Date: Wed, 09 May 2007 17:52:55 -0400

It will be clear that there has always been an uneasy relationship between
art and the life situation of the artist. From the very first moment I got
acquainted with Messiaens masterpiece "Quator pour la fin du temps"
(quartett for the end of times) I considered it a masterpiece. My
appreciation for it however greatly increased when I learned about the
situation in which Messiaen composed it. I was so happy to be informed by th
Maestro himself, and whenever I hear it (and I hear it on any occasion I can
hear it!) I remember what Messian told me about it.

But when I read poems of Latin poets from the beginning of our christian
era, I often am well aware that those poets mainly wrote what thay wrote to
move a sponsor to open their purse, wallet, or whatever people had at that
time to keep their money in.

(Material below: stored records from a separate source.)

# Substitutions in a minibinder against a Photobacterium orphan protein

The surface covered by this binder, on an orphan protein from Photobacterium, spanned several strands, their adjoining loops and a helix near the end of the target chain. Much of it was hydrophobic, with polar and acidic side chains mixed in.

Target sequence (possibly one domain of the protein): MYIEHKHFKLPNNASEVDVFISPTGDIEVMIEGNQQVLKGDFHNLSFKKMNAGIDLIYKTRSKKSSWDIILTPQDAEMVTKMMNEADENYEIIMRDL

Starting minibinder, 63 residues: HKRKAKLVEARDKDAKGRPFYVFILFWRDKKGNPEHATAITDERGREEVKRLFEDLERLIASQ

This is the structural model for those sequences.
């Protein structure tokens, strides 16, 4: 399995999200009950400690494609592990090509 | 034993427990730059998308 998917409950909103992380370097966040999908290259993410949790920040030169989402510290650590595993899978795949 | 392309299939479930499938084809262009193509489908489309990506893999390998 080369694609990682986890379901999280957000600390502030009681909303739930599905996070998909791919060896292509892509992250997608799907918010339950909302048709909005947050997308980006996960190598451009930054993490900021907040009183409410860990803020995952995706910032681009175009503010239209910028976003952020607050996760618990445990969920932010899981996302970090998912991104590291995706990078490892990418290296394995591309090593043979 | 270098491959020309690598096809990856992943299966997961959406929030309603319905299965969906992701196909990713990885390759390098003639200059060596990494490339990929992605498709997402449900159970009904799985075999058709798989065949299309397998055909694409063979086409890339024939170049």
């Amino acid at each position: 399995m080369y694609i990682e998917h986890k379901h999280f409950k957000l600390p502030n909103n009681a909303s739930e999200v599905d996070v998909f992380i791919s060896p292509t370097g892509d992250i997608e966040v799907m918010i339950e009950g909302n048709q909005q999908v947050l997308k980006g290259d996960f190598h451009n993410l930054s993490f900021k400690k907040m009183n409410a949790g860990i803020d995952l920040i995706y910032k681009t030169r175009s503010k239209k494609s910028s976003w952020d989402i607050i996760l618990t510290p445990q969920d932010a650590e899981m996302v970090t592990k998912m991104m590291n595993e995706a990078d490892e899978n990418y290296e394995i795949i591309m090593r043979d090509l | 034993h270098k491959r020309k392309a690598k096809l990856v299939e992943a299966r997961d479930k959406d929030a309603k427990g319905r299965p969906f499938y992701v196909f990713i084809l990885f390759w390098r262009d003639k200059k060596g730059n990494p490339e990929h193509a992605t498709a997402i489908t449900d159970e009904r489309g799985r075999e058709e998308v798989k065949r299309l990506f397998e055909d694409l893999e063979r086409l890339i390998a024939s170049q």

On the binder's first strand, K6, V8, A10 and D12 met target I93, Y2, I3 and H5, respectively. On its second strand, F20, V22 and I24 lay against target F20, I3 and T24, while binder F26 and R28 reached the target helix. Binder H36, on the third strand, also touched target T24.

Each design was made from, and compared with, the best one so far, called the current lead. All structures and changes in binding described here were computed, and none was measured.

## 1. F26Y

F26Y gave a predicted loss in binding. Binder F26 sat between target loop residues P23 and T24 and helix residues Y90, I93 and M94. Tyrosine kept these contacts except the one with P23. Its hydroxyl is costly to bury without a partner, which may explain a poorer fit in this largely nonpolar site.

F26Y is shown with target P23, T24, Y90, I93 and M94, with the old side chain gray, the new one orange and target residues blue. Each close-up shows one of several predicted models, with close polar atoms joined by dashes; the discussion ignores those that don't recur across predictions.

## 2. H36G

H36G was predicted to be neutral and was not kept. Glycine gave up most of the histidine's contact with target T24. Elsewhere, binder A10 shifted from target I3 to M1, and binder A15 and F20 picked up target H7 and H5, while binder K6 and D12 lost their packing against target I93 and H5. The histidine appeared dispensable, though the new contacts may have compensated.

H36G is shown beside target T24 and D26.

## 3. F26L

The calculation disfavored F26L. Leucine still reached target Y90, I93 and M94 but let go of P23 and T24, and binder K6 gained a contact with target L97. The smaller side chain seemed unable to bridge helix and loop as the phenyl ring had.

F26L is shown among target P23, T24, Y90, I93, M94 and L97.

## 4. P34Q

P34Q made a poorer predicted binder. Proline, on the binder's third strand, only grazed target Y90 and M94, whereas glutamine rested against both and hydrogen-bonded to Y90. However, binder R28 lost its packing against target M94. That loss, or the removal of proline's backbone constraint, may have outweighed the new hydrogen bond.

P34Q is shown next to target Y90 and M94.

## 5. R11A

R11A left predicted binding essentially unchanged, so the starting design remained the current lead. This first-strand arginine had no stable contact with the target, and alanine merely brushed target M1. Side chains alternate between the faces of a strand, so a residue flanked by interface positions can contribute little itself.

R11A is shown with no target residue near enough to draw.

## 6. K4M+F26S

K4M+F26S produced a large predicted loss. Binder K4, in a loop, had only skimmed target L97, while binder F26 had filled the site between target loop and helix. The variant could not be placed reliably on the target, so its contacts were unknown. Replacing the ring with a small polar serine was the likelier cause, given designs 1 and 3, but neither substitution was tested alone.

And that sometimes increases my appreciation
for them, usually however it makes me sharper for recognizing fill-ups.
Funnily: the real great poets do not suffer from this!

Probabely that is why my appreciation for Richard Strauss is great, for
Richard Wagner and Carl Orf is low. Mengelberg, the conductor of the
Concertgebouw orkest in Amsterdam, can be compared to Strauss: both seem to
have been hardly aware of what really was going on. Strauss continued to
compose under the Nazi regime, Mengelberg continued to conduct the "gebouw".
From Mengelberg it is know he tried to save Jewish musicians, but not on the
grounds they were humans, but because they were unmissable in the
orchestra -- an argument the anticulturist Nazi's were insensible to.

Richard Strauss can be compared to Mengelberg. What was going on in the
"real" world was not important, only their art's world was real.

Wagner however was a real antisemite. As I wrote before, my grandfather was
a great admirer of him. He possesed his complete works, but obviously never
had read them all: Wagner writngs were sufficiently clear to expose his
antisemitism. Even as a child I felt uneasy on reading them.